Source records
····················
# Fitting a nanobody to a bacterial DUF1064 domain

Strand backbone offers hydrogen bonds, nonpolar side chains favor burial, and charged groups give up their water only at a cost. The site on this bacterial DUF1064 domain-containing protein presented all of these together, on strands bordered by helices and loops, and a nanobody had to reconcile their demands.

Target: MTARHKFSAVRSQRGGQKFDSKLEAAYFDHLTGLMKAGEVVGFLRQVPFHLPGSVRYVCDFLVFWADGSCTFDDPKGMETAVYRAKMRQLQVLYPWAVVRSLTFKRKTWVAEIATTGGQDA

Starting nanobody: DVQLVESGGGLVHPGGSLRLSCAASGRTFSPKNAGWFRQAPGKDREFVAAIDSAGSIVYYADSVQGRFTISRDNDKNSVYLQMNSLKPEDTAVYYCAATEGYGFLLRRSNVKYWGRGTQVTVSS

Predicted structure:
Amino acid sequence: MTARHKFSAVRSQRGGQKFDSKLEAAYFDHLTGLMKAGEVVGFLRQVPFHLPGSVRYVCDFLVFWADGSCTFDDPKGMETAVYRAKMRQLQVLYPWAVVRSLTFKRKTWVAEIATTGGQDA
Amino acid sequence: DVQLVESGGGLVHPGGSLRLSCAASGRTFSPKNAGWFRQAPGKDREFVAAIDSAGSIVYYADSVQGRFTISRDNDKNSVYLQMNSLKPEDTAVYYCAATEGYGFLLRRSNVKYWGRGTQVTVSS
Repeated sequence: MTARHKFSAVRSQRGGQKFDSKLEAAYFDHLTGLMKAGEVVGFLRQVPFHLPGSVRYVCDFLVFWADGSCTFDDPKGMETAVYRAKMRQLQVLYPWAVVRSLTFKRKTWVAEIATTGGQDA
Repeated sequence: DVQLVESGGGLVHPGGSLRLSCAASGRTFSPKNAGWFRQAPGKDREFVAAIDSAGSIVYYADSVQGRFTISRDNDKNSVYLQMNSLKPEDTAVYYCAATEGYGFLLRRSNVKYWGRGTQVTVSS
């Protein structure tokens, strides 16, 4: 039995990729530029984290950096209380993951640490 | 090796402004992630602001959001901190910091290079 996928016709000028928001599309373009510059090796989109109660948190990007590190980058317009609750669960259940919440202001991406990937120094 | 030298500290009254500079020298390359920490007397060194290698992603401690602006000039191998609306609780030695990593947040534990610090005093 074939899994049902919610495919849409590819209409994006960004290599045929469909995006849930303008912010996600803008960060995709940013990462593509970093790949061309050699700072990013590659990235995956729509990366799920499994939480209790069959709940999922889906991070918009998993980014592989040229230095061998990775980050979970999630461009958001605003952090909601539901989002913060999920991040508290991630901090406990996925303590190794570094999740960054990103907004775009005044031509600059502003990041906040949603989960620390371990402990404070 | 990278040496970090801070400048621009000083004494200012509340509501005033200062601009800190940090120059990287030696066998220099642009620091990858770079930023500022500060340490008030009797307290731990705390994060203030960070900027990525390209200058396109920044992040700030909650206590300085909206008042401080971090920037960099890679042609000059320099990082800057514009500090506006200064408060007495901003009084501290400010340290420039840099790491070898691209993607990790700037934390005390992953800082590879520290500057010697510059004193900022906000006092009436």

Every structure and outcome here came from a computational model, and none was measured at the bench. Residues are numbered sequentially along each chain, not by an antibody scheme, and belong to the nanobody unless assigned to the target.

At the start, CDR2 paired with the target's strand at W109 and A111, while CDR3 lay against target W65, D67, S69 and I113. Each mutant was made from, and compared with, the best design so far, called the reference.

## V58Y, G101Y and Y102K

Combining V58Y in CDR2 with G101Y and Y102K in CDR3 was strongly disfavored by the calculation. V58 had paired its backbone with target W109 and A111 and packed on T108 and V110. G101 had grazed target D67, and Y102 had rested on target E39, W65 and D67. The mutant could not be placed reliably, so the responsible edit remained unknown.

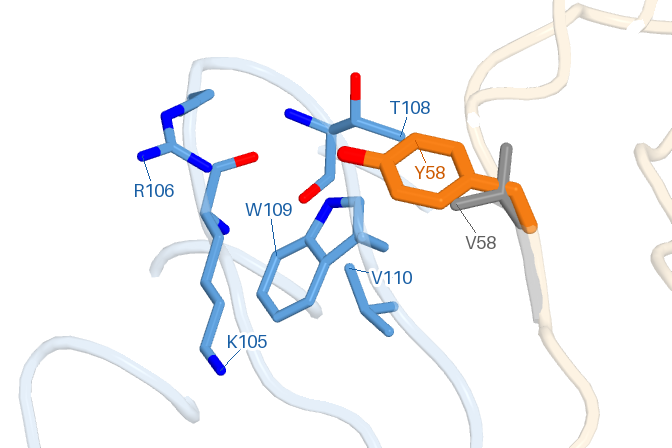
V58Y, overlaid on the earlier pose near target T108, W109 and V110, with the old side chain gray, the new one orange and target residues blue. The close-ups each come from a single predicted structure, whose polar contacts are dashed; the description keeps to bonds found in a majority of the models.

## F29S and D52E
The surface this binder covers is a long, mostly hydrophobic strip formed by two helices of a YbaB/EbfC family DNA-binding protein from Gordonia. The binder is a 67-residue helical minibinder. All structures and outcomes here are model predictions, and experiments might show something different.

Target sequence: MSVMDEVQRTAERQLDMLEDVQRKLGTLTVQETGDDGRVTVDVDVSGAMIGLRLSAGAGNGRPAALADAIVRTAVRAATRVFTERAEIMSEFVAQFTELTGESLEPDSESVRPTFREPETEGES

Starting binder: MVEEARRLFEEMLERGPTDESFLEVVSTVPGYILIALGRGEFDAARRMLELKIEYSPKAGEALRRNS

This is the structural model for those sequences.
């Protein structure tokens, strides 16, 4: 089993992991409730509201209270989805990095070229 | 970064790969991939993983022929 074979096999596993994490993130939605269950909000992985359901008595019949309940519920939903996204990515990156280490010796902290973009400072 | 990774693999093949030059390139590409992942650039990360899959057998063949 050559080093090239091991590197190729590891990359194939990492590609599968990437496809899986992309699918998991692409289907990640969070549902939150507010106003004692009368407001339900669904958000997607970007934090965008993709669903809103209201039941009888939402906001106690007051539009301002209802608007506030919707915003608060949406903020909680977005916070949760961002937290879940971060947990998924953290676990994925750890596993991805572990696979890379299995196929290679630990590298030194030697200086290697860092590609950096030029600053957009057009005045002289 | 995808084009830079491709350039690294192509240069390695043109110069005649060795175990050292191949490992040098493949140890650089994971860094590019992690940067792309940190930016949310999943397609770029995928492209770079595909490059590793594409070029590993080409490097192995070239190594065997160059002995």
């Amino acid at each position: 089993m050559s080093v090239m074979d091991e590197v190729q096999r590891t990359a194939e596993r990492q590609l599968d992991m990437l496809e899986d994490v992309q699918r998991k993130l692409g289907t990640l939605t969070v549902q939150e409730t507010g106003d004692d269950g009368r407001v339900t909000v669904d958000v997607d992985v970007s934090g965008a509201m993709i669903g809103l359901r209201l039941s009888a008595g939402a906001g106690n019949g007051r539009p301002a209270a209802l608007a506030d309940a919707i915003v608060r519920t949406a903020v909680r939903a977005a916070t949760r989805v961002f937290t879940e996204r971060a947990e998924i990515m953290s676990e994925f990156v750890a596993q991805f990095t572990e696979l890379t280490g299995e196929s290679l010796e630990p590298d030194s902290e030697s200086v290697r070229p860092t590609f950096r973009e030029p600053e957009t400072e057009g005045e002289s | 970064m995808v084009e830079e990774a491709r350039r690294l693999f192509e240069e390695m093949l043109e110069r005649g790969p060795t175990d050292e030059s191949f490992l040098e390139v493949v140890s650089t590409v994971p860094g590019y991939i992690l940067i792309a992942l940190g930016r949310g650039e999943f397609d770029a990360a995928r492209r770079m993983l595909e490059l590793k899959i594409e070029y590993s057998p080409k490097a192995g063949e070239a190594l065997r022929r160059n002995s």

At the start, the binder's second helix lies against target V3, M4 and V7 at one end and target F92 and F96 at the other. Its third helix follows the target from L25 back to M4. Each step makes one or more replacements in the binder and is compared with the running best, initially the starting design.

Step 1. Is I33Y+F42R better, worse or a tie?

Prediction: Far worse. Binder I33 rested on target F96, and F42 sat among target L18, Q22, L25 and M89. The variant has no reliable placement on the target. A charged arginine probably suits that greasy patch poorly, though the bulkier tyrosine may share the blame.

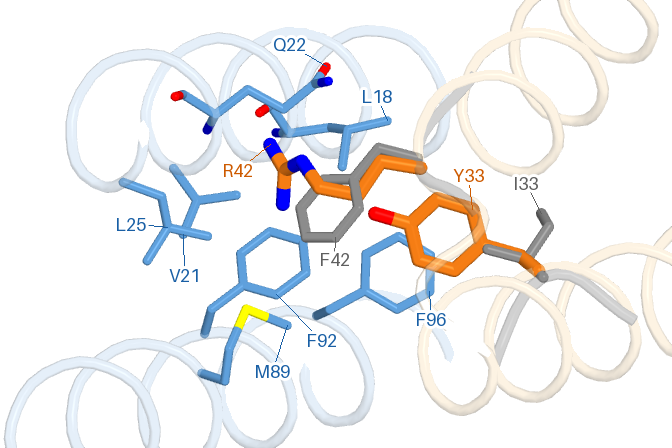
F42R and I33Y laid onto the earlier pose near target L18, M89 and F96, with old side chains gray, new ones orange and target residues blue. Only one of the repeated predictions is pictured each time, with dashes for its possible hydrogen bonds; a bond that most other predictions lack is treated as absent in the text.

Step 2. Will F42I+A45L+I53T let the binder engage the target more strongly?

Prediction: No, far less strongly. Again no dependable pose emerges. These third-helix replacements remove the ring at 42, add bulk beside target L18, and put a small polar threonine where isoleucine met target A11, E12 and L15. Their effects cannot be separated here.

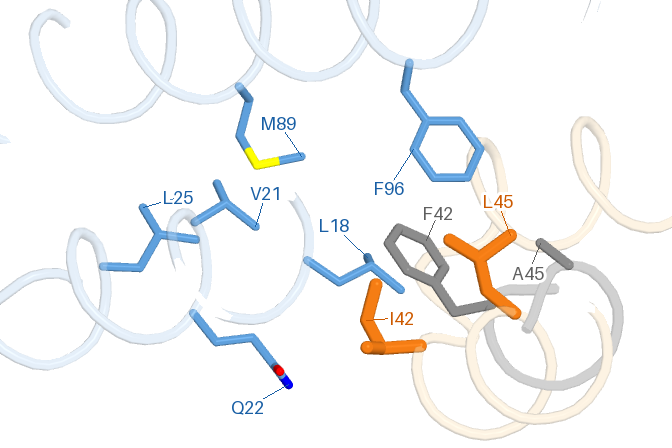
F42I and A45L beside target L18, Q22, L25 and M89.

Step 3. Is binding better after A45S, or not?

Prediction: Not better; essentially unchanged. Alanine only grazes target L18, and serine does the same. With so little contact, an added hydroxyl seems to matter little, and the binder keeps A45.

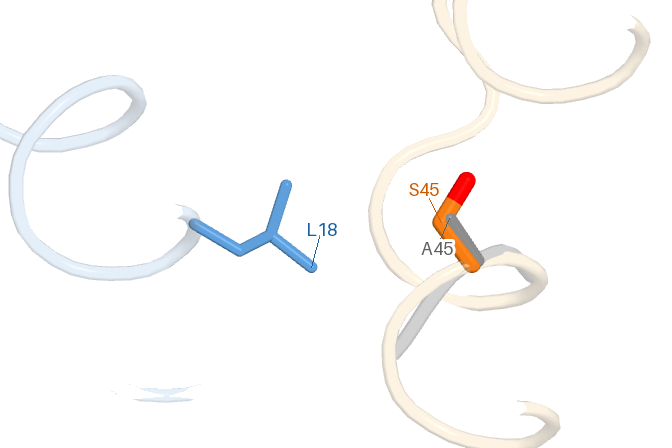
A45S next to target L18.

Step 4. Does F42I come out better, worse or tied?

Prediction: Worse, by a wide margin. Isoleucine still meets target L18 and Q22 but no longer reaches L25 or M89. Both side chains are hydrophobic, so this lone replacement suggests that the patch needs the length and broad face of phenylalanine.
····················
● ABOUT THIS EXERCISE: Report each line of the data that includes the string "orange".

● COMPLETED EXERCISE:
V58Y, overlaid on the earlier pose near target T108, W109 and V110, with the old side chain gray, the new one orange and target residues blue. The close-ups each come from a single predicted structure, whose polar contacts are dashed; the description keeps to bonds found in a majority of the models.
F42R and I33Y laid onto the earlier pose near target L18, M89 and F96, with old side chains gray, new ones orange and target residues blue. Only one of the repeated predictions is pictured each time, with dashes for its possible hydrogen bonds; a bond that most other predictions lack is treated as absent in the text.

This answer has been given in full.